### Records for processing
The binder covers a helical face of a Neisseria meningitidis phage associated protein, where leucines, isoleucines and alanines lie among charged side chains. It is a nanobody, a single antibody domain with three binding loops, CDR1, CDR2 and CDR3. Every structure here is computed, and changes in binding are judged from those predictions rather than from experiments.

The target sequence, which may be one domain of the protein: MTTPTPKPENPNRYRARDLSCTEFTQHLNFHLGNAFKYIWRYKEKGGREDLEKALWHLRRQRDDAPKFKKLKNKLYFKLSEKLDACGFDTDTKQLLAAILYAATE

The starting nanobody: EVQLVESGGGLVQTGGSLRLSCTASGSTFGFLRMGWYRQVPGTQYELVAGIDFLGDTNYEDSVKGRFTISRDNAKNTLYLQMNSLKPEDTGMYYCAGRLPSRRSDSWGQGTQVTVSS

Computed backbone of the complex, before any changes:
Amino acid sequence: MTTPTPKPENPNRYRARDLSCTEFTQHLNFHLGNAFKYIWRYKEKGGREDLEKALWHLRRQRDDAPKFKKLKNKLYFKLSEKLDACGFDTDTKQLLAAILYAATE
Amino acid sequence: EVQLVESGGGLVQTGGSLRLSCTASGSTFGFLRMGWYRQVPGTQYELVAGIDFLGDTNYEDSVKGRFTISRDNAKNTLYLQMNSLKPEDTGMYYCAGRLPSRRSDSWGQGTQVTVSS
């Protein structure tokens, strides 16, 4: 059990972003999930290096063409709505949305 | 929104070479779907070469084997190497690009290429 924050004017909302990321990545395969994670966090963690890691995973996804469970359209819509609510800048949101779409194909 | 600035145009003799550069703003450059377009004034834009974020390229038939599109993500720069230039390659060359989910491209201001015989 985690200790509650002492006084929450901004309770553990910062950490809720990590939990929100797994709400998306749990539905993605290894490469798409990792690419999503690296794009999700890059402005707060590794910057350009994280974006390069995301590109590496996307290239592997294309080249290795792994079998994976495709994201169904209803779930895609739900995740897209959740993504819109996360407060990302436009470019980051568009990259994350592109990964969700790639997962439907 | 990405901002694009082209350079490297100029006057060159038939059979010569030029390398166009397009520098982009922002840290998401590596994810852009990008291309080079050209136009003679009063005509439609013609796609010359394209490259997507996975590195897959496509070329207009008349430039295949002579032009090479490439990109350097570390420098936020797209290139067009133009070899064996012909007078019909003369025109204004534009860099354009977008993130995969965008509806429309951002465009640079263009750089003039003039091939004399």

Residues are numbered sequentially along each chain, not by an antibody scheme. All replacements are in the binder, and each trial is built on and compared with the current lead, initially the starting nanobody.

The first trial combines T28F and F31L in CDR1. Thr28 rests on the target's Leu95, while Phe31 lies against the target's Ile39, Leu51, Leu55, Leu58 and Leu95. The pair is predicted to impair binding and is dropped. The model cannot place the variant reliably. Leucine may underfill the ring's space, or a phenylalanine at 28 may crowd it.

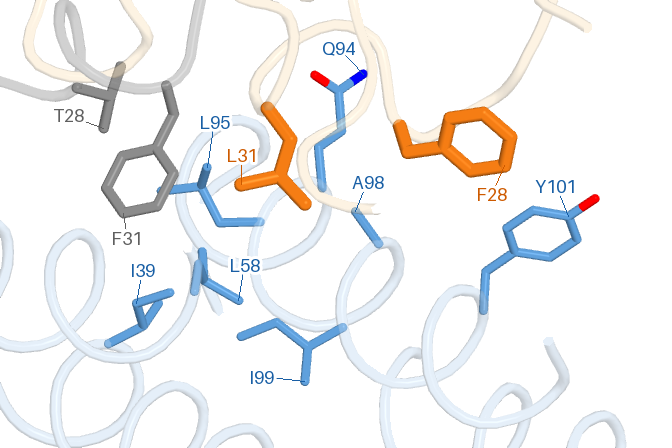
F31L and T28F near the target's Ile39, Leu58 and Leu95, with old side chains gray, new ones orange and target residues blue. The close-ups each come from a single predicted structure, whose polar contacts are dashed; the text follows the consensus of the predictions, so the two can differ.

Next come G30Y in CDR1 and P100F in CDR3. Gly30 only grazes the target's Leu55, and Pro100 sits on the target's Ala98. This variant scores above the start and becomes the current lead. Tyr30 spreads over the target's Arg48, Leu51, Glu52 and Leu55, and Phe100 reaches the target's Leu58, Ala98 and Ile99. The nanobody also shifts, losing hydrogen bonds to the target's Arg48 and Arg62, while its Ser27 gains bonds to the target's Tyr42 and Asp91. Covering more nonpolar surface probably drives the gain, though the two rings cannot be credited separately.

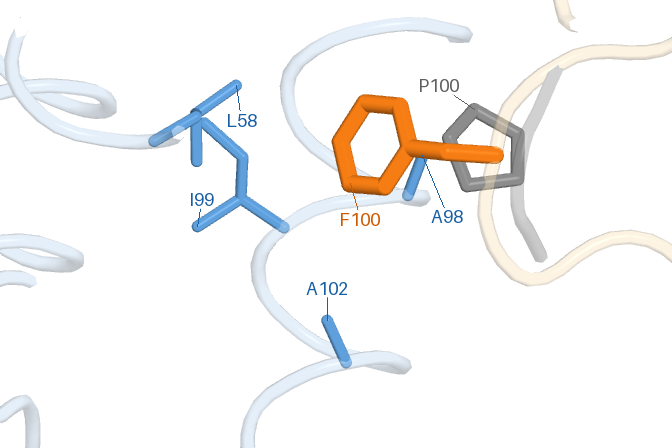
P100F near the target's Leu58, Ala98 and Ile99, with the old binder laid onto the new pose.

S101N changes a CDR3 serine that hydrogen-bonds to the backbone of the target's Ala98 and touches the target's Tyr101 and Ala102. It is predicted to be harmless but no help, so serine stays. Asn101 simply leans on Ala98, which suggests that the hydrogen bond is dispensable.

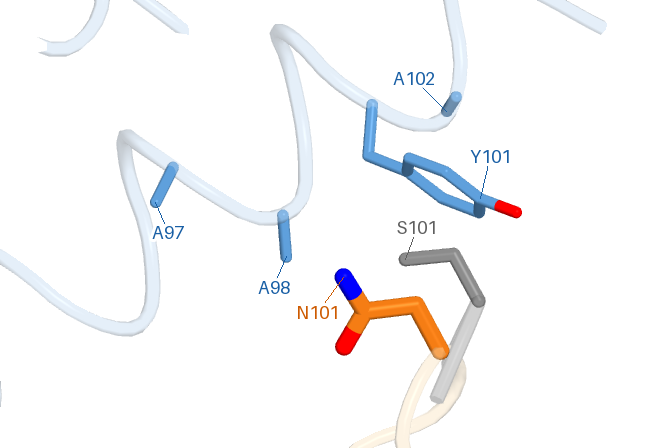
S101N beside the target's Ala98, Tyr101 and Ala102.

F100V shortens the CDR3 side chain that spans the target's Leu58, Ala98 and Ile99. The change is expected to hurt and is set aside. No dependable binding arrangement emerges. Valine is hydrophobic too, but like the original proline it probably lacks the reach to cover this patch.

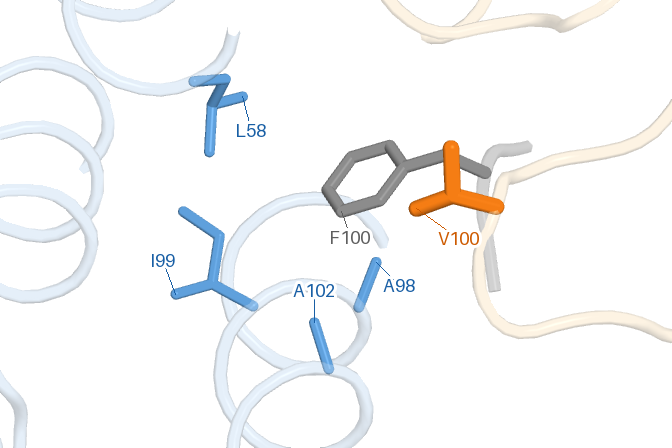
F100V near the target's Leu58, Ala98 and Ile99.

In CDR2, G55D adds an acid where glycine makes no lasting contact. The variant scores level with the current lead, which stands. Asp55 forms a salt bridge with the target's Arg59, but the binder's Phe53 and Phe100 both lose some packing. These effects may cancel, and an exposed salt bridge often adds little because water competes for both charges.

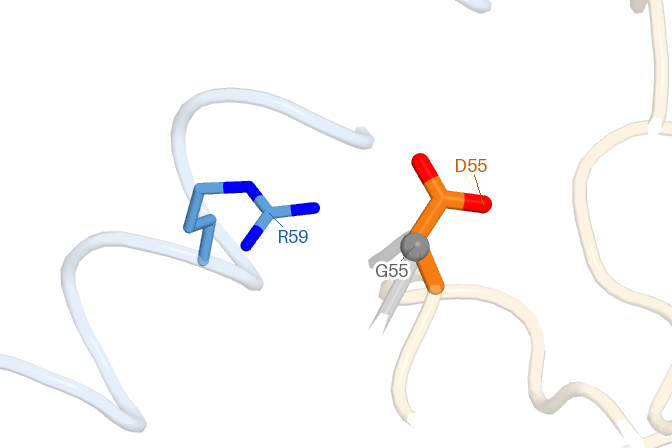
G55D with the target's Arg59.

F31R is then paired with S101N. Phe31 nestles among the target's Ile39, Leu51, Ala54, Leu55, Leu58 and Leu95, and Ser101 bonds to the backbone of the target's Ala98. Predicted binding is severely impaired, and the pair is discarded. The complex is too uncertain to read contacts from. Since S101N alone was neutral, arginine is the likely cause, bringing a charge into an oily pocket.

### Action item
Without copying any picture, write out all of the material exactly as it reads.

### Exercise result
The binder covers a helical face of a Neisseria meningitidis phage associated protein, where leucines, isoleucines and alanines lie among charged side chains. It is a nanobody, a single antibody domain with three binding loops, CDR1, CDR2 and CDR3. Every structure here is computed, and changes in binding are judged from those predictions rather than from experiments.

The target sequence, which may be one domain of the protein: MTTPTPKPENPNRYRARDLSCTEFTQHLNFHLGNAFKYIWRYKEKGGREDLEKALWHLRRQRDDAPKFKKLKNKLYFKLSEKLDACGFDTDTKQLLAAILYAATE

The starting nanobody: EVQLVESGGGLVQTGGSLRLSCTASGSTFGFLRMGWYRQVPGTQYELVAGIDFLGDTNYEDSVKGRFTISRDNAKNTLYLQMNSLKPEDTGMYYCAGRLPSRRSDSWGQGTQVTVSS

Computed backbone of the complex, before any changes:
Amino acid sequence: MTTPTPKPENPNRYRARDLSCTEFTQHLNFHLGNAFKYIWRYKEKGGREDLEKALWHLRRQRDDAPKFKKLKNKLYFKLSEKLDACGFDTDTKQLLAAILYAATE
Amino acid sequence: EVQLVESGGGLVQTGGSLRLSCTASGSTFGFLRMGWYRQVPGTQYELVAGIDFLGDTNYEDSVKGRFTISRDNAKNTLYLQMNSLKPEDTGMYYCAGRLPSRRSDSWGQGTQVTVSS
């Protein structure tokens, strides 16, 4: 059990972003999930290096063409709505949305 | 929104070479779907070469084997190497690009290429 924050004017909302990321990545395969994670966090963690890691995973996804469970359209819509609510800048949101779409194909 | 600035145009003799550069703003450059377009004034834009974020390229038939599109993500720069230039390659060359989910491209201001015989 985690200790509650002492006084929450901004309770553990910062950490809720990590939990929100797994709400998306749990539905993605290894490469798409990792690419999503690296794009999700890059402005707060590794910057350009994280974006390069995301590109590496996307290239592997294309080249290795792994079998994976495709994201169904209803779930895609739900995740897209959740993504819109996360407060990302436009470019980051568009990259994350592109990964969700790639997962439907 | 990405901002694009082209350079490297100029006057060159038939059979010569030029390398166009397009520098982009922002840290998401590596994810852009990008291309080079050209136009003679009063005509439609013609796609010359394209490259997507996975590195897959496509070329207009008349430039295949002579032009090479490439990109350097570390420098936020797209290139067009133009070899064996012909007078019909003369025109204004534009860099354009977008993130995969965008509806429309951002465009640079263009750089003039003039091939004399």

Residues are numbered sequentially along each chain, not by an antibody scheme. All replacements are in the binder, and each trial is built on and compared with the current lead, initially the starting nanobody.

The first trial combines T28F and F31L in CDR1. Thr28 rests on the target's Leu95, while Phe31 lies against the target's Ile39, Leu51, Leu55, Leu58 and Leu95. The pair is predicted to impair binding and is dropped. The model cannot place the variant reliably. Leucine may underfill the ring's space, or a phenylalanine at 28 may crowd it.

F31L and T28F near the target's Ile39, Leu58 and Leu95, with old side chains gray, new ones orange and target residues blue. The close-ups each come from a single predicted structure, whose polar contacts are dashed; the text follows the consensus of the predictions, so the two can differ.

Next come G30Y in CDR1 and P100F in CDR3. Gly30 only grazes the target's Leu55, and Pro100 sits on the target's Ala98. This variant scores above the start and becomes the current lead. Tyr30 spreads over the target's Arg48, Leu51, Glu52 and Leu55, and Phe100 reaches the target's Leu58, Ala98 and Ile99. The nanobody also shifts, losing hydrogen bonds to the target's Arg48 and Arg62, while its Ser27 gains bonds to the target's Tyr42 and Asp91. Covering more nonpolar surface probably drives the gain, though the two rings cannot be credited separately.

P100F near the target's Leu58, Ala98 and Ile99, with the old binder laid onto the new pose.

S101N changes a CDR3 serine that hydrogen-bonds to the backbone of the target's Ala98 and touches the target's Tyr101 and Ala102. It is predicted to be harmless but no help, so serine stays. Asn101 simply leans on Ala98, which suggests that the hydrogen bond is dispensable.

S101N beside the target's Ala98, Tyr101 and Ala102.

F100V shortens the CDR3 side chain that spans the target's Leu58, Ala98 and Ile99. The change is expected to hurt and is set aside. No dependable binding arrangement emerges. Valine is hydrophobic too, but like the original proline it probably lacks the reach to cover this patch.

F100V near the target's Leu58, Ala98 and Ile99.

In CDR2, G55D adds an acid where glycine makes no lasting contact. The variant scores level with the current lead, which stands. Asp55 forms a salt bridge with the target's Arg59, but the binder's Phe53 and Phe100 both lose some packing. These effects may cancel, and an exposed salt bridge often adds little because water competes for both charges.

G55D with the target's Arg59.

F31R is then paired with S101N. Phe31 nestles among the target's Ile39, Leu51, Ala54, Leu55, Leu58 and Leu95, and Ser101 bonds to the backbone of the target's Ala98. Predicted binding is severely impaired, and the pair is discarded. The complex is too uncertain to read contacts from. Since S101N alone was neutral, arginine is the likely cause, bringing a charge into an oily pocket.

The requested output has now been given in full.